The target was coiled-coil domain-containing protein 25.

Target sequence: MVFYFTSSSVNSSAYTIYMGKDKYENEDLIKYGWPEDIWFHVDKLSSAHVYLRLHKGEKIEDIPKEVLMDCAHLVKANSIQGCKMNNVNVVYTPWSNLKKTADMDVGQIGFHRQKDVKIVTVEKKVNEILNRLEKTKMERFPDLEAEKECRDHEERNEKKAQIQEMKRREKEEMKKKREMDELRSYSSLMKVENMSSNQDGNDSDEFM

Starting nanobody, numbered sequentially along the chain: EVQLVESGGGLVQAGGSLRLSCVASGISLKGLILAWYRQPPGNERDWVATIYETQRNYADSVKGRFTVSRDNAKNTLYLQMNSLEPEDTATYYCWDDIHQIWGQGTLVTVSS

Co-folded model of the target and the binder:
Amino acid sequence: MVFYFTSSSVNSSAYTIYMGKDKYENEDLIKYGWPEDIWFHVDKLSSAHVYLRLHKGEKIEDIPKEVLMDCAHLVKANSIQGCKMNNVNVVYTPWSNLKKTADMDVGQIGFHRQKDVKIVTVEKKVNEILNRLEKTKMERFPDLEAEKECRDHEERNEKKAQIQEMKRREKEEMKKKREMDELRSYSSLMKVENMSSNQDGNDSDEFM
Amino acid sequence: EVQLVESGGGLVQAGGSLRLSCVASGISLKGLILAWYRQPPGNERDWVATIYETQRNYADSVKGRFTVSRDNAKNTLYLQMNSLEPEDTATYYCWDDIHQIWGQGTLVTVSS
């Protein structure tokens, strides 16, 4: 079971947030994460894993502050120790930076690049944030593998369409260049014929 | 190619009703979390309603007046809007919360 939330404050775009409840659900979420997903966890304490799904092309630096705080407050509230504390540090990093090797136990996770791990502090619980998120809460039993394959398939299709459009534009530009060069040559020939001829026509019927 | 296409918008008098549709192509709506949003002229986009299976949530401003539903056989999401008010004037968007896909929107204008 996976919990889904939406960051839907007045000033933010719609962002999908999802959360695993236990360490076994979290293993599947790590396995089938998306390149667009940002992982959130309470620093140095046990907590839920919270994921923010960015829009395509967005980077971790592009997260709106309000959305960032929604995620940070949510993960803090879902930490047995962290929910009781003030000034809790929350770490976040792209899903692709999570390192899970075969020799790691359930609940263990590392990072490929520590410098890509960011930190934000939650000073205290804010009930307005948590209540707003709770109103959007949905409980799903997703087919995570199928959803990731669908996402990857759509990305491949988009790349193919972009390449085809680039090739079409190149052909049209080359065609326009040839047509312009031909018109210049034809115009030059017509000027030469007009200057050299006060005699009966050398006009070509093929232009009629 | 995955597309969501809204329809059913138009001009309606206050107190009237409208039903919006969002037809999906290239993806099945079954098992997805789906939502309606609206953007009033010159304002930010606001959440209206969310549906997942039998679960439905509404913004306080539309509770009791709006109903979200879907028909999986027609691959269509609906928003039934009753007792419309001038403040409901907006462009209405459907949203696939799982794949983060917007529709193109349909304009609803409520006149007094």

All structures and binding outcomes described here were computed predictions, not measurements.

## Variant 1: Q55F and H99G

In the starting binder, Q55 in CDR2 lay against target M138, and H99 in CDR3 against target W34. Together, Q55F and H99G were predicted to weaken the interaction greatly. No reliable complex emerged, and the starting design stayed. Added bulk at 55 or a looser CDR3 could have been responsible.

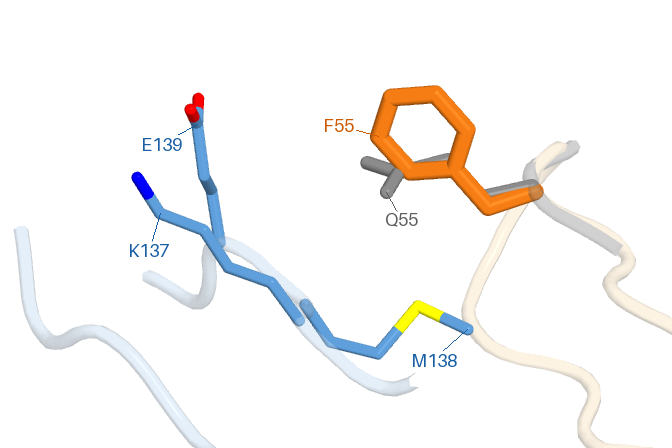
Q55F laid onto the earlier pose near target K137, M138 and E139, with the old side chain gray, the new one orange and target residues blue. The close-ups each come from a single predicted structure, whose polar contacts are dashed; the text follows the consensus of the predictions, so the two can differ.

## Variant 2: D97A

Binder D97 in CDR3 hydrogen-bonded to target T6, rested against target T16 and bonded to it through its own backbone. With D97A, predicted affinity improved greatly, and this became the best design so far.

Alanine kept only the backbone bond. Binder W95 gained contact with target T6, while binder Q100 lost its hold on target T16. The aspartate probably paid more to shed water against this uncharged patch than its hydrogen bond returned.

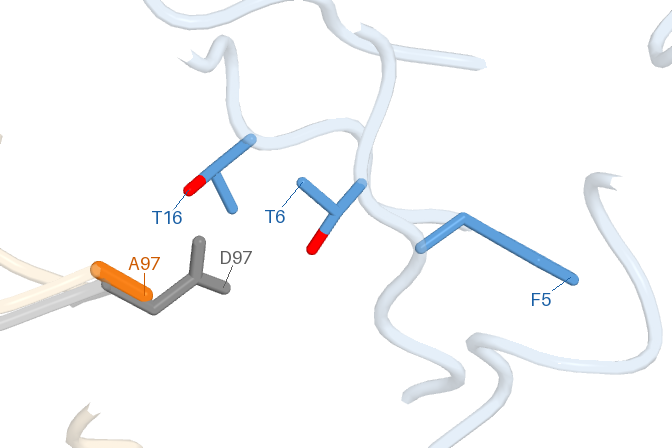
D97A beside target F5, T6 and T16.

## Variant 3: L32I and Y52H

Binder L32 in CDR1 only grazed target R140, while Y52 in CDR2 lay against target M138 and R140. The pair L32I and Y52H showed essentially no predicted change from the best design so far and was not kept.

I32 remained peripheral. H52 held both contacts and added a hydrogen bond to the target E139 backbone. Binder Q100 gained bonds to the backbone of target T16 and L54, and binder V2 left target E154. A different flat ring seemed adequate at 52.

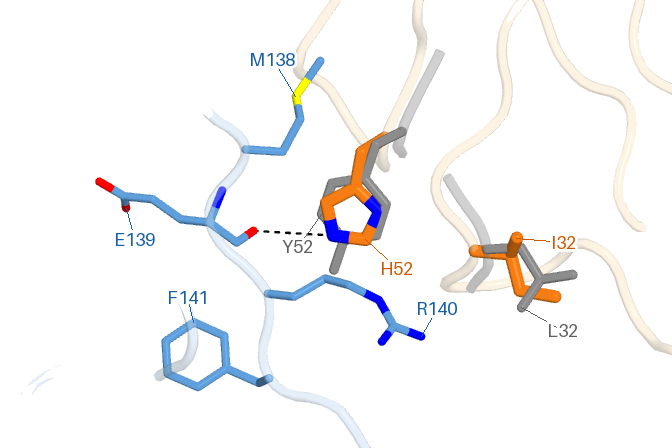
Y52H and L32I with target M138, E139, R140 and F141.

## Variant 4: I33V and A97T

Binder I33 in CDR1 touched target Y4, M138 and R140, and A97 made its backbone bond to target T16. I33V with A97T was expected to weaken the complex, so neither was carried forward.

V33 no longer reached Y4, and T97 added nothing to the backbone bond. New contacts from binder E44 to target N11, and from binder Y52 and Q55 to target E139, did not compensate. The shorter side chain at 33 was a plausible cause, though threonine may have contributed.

-------------------------

PROBLEM TO WORK ON: All of the data is to be reproduced exactly, with the pictures left out.

TASK OUTPUT:
The target was coiled-coil domain-containing protein 25.

Target sequence: MVFYFTSSSVNSSAYTIYMGKDKYENEDLIKYGWPEDIWFHVDKLSSAHVYLRLHKGEKIEDIPKEVLMDCAHLVKANSIQGCKMNNVNVVYTPWSNLKKTADMDVGQIGFHRQKDVKIVTVEKKVNEILNRLEKTKMERFPDLEAEKECRDHEERNEKKAQIQEMKRREKEEMKKKREMDELRSYSSLMKVENMSSNQDGNDSDEFM

Starting nanobody, numbered sequentially along the chain: EVQLVESGGGLVQAGGSLRLSCVASGISLKGLILAWYRQPPGNERDWVATIYETQRNYADSVKGRFTVSRDNAKNTLYLQMNSLEPEDTATYYCWDDIHQIWGQGTLVTVSS

Co-folded model of the target and the binder:
Amino acid sequence: MVFYFTSSSVNSSAYTIYMGKDKYENEDLIKYGWPEDIWFHVDKLSSAHVYLRLHKGEKIEDIPKEVLMDCAHLVKANSIQGCKMNNVNVVYTPWSNLKKTADMDVGQIGFHRQKDVKIVTVEKKVNEILNRLEKTKMERFPDLEAEKECRDHEERNEKKAQIQEMKRREKEEMKKKREMDELRSYSSLMKVENMSSNQDGNDSDEFM
Amino acid sequence: EVQLVESGGGLVQAGGSLRLSCVASGISLKGLILAWYRQPPGNERDWVATIYETQRNYADSVKGRFTVSRDNAKNTLYLQMNSLEPEDTATYYCWDDIHQIWGQGTLVTVSS
């Protein structure tokens, strides 16, 4: 079971947030994460894993502050120790930076690049944030593998369409260049014929 | 190619009703979390309603007046809007919360 939330404050775009409840659900979420997903966890304490799904092309630096705080407050509230504390540090990093090797136990996770791990502090619980998120809460039993394959398939299709459009534009530009060069040559020939001829026509019927 | 296409918008008098549709192509709506949003002229986009299976949530401003539903056989999401008010004037968007896909929107204008 996976919990889904939406960051839907007045000033933010719609962002999908999802959360695993236990360490076994979290293993599947790590396995089938998306390149667009940002992982959130309470620093140095046990907590839920919270994921923010960015829009395509967005980077971790592009997260709106309000959305960032929604995620940070949510993960803090879902930490047995962290929910009781003030000034809790929350770490976040792209899903692709999570390192899970075969020799790691359930609940263990590392990072490929520590410098890509960011930190934000939650000073205290804010009930307005948590209540707003709770109103959007949905409980799903997703087919995570199928959803990731669908996402990857759509990305491949988009790349193919972009390449085809680039090739079409190149052909049209080359065609326009040839047509312009031909018109210049034809115009030059017509000027030469007009200057050299006060005699009966050398006009070509093929232009009629 | 995955597309969501809204329809059913138009001009309606206050107190009237409208039903919006969002037809999906290239993806099945079954098992997805789906939502309606609206953007009033010159304002930010606001959440209206969310549906997942039998679960439905509404913004306080539309509770009791709006109903979200879907028909999986027609691959269509609906928003039934009753007792419309001038403040409901907006462009209405459907949203696939799982794949983060917007529709193109349909304009609803409520006149007094």

All structures and binding outcomes described here were computed predictions, not measurements.

## Variant 1: Q55F and H99G

In the starting binder, Q55 in CDR2 lay against target M138, and H99 in CDR3 against target W34. Together, Q55F and H99G were predicted to weaken the interaction greatly. No reliable complex emerged, and the starting design stayed. Added bulk at 55 or a looser CDR3 could have been responsible.

Q55F laid onto the earlier pose near target K137, M138 and E139, with the old side chain gray, the new one orange and target residues blue. The close-ups each come from a single predicted structure, whose polar contacts are dashed; the text follows the consensus of the predictions, so the two can differ.

## Variant 2: D97A

Binder D97 in CDR3 hydrogen-bonded to target T6, rested against target T16 and bonded to it through its own backbone. With D97A, predicted affinity improved greatly, and this became the best design so far.

Alanine kept only the backbone bond. Binder W95 gained contact with target T6, while binder Q100 lost its hold on target T16. The aspartate probably paid more to shed water against this uncharged patch than its hydrogen bond returned.

D97A beside target F5, T6 and T16.

## Variant 3: L32I and Y52H

Binder L32 in CDR1 only grazed target R140, while Y52 in CDR2 lay against target M138 and R140. The pair L32I and Y52H showed essentially no predicted change from the best design so far and was not kept.

I32 remained peripheral. H52 held both contacts and added a hydrogen bond to the target E139 backbone. Binder Q100 gained bonds to the backbone of target T16 and L54, and binder V2 left target E154. A different flat ring seemed adequate at 52.

Y52H and L32I with target M138, E139, R140 and F141.

## Variant 4: I33V and A97T

Binder I33 in CDR1 touched target Y4, M138 and R140, and A97 made its backbone bond to target T16. I33V with A97T was expected to weaken the complex, so neither was carried forward.

V33 no longer reached Y4, and T97 added nothing to the backbone bond. New contacts from binder E44 to target N11, and from binder Y52 and Q55 to target E139, did not compensate. The shorter side chain at 33 was a plausible cause, though threonine may have contributed.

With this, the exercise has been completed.